Exercise data:
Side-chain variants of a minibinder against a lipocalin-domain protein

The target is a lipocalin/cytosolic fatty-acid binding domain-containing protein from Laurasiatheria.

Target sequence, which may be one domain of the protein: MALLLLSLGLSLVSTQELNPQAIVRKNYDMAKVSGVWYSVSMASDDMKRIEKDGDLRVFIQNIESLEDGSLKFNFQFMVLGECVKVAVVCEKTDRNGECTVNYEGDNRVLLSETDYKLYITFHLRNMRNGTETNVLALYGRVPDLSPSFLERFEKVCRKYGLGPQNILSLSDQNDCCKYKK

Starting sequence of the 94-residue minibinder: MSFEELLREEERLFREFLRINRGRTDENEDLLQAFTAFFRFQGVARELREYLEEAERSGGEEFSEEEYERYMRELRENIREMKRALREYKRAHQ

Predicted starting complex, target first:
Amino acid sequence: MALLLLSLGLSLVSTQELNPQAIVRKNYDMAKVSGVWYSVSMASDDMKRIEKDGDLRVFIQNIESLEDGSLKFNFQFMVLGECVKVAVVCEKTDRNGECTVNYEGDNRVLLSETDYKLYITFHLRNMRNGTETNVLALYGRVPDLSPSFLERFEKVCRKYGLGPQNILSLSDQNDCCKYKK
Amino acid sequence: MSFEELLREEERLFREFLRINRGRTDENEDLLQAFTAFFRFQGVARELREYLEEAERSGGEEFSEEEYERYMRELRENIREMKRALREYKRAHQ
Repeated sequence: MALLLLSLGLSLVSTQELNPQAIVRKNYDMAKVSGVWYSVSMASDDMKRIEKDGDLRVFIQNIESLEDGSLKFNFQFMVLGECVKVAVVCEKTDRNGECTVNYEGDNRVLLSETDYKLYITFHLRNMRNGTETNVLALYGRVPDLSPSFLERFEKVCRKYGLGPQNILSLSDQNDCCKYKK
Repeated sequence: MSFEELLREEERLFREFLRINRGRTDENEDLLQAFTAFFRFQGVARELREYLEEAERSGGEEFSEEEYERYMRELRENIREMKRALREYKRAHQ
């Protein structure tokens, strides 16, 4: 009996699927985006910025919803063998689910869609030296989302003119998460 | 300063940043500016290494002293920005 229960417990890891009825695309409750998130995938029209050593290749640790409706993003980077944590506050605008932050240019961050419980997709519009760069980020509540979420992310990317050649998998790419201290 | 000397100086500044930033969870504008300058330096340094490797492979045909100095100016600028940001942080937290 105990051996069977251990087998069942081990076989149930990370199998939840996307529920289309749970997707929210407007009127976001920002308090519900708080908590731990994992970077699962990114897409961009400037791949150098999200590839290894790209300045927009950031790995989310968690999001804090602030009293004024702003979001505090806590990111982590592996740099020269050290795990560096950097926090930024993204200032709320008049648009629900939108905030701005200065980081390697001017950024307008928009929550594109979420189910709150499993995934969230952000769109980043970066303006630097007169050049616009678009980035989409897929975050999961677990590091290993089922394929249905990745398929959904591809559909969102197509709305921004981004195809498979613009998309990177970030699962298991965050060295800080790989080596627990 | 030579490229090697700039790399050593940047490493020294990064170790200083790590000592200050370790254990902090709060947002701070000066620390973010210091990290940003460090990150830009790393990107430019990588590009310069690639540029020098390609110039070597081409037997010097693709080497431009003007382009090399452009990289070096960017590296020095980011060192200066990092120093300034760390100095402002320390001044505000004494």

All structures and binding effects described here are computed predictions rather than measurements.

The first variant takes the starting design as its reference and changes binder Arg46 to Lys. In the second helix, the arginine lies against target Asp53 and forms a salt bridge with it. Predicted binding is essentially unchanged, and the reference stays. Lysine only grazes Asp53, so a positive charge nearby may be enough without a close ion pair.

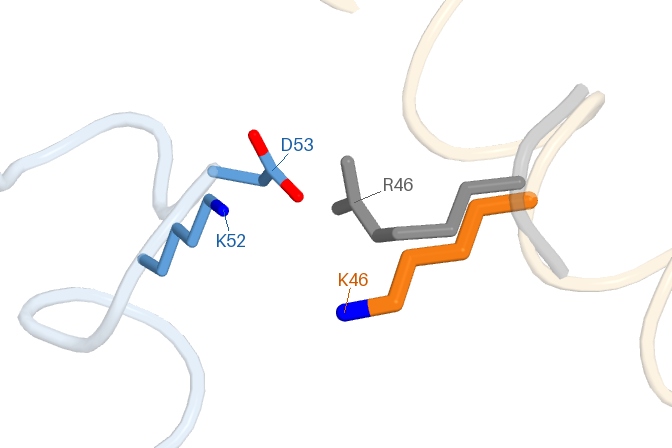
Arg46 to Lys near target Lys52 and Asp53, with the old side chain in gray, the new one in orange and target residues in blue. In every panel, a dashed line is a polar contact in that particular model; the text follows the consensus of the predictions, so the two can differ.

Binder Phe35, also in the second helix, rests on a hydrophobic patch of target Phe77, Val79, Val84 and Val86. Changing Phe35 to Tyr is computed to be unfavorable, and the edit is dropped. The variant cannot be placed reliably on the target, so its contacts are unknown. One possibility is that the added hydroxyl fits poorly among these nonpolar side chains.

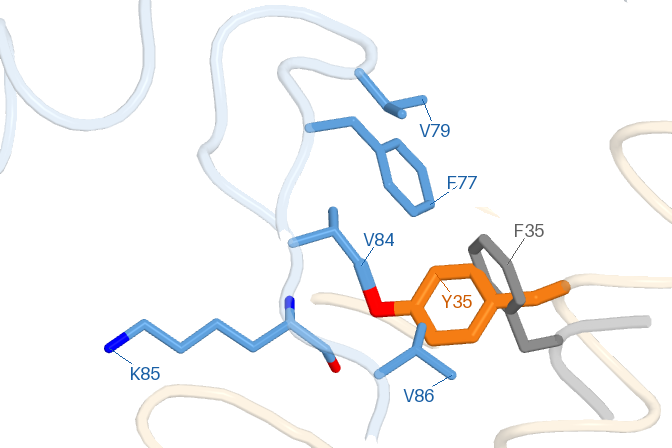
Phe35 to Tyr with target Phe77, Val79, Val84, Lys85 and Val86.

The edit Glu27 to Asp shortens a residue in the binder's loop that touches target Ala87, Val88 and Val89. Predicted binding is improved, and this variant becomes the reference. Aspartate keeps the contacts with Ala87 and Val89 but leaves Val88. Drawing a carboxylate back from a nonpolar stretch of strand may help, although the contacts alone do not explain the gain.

Problem details: Only the pictures should be left out; the rest of the material above must be repeated exactly.

Answer to this exercise:
Side-chain variants of a minibinder against a lipocalin-domain protein

The target is a lipocalin/cytosolic fatty-acid binding domain-containing protein from Laurasiatheria.

Target sequence, which may be one domain of the protein: MALLLLSLGLSLVSTQELNPQAIVRKNYDMAKVSGVWYSVSMASDDMKRIEKDGDLRVFIQNIESLEDGSLKFNFQFMVLGECVKVAVVCEKTDRNGECTVNYEGDNRVLLSETDYKLYITFHLRNMRNGTETNVLALYGRVPDLSPSFLERFEKVCRKYGLGPQNILSLSDQNDCCKYKK

Starting sequence of the 94-residue minibinder: MSFEELLREEERLFREFLRINRGRTDENEDLLQAFTAFFRFQGVARELREYLEEAERSGGEEFSEEEYERYMRELRENIREMKRALREYKRAHQ

Predicted starting complex, target first:
Amino acid sequence: MALLLLSLGLSLVSTQELNPQAIVRKNYDMAKVSGVWYSVSMASDDMKRIEKDGDLRVFIQNIESLEDGSLKFNFQFMVLGECVKVAVVCEKTDRNGECTVNYEGDNRVLLSETDYKLYITFHLRNMRNGTETNVLALYGRVPDLSPSFLERFEKVCRKYGLGPQNILSLSDQNDCCKYKK
Amino acid sequence: MSFEELLREEERLFREFLRINRGRTDENEDLLQAFTAFFRFQGVARELREYLEEAERSGGEEFSEEEYERYMRELRENIREMKRALREYKRAHQ
Repeated sequence: MALLLLSLGLSLVSTQELNPQAIVRKNYDMAKVSGVWYSVSMASDDMKRIEKDGDLRVFIQNIESLEDGSLKFNFQFMVLGECVKVAVVCEKTDRNGECTVNYEGDNRVLLSETDYKLYITFHLRNMRNGTETNVLALYGRVPDLSPSFLERFEKVCRKYGLGPQNILSLSDQNDCCKYKK
Repeated sequence: MSFEELLREEERLFREFLRINRGRTDENEDLLQAFTAFFRFQGVARELREYLEEAERSGGEEFSEEEYERYMRELRENIREMKRALREYKRAHQ
């Protein structure tokens, strides 16, 4: 009996699927985006910025919803063998689910869609030296989302003119998460 | 300063940043500016290494002293920005 229960417990890891009825695309409750998130995938029209050593290749640790409706993003980077944590506050605008932050240019961050419980997709519009760069980020509540979420992310990317050649998998790419201290 | 000397100086500044930033969870504008300058330096340094490797492979045909100095100016600028940001942080937290 105990051996069977251990087998069942081990076989149930990370199998939840996307529920289309749970997707929210407007009127976001920002308090519900708080908590731990994992970077699962990114897409961009400037791949150098999200590839290894790209300045927009950031790995989310968690999001804090602030009293004024702003979001505090806590990111982590592996740099020269050290795990560096950097926090930024993204200032709320008049648009629900939108905030701005200065980081390697001017950024307008928009929550594109979420189910709150499993995934969230952000769109980043970066303006630097007169050049616009678009980035989409897929975050999961677990590091290993089922394929249905990745398929959904591809559909969102197509709305921004981004195809498979613009998309990177970030699962298991965050060295800080790989080596627990 | 030579490229090697700039790399050593940047490493020294990064170790200083790590000592200050370790254990902090709060947002701070000066620390973010210091990290940003460090990150830009790393990107430019990588590009310069690639540029020098390609110039070597081409037997010097693709080497431009003007382009090399452009990289070096960017590296020095980011060192200066990092120093300034760390100095402002320390001044505000004494």

All structures and binding effects described here are computed predictions rather than measurements.

The first variant takes the starting design as its reference and changes binder Arg46 to Lys. In the second helix, the arginine lies against target Asp53 and forms a salt bridge with it. Predicted binding is essentially unchanged, and the reference stays. Lysine only grazes Asp53, so a positive charge nearby may be enough without a close ion pair.

Arg46 to Lys near target Lys52 and Asp53, with the old side chain in gray, the new one in orange and target residues in blue. In every panel, a dashed line is a polar contact in that particular model; the text follows the consensus of the predictions, so the two can differ.

Binder Phe35, also in the second helix, rests on a hydrophobic patch of target Phe77, Val79, Val84 and Val86. Changing Phe35 to Tyr is computed to be unfavorable, and the edit is dropped. The variant cannot be placed reliably on the target, so its contacts are unknown. One possibility is that the added hydroxyl fits poorly among these nonpolar side chains.

Phe35 to Tyr with target Phe77, Val79, Val84, Lys85 and Val86.

The edit Glu27 to Asp shortens a residue in the binder's loop that touches target Ala87, Val88 and Val89. Predicted binding is improved, and this variant becomes the reference. Aspartate keeps the contacts with Ala87 and Val89 but leaves Val88. Drawing a carboxylate back from a nonpolar stretch of strand may help, although the contacts alone do not explain the gain.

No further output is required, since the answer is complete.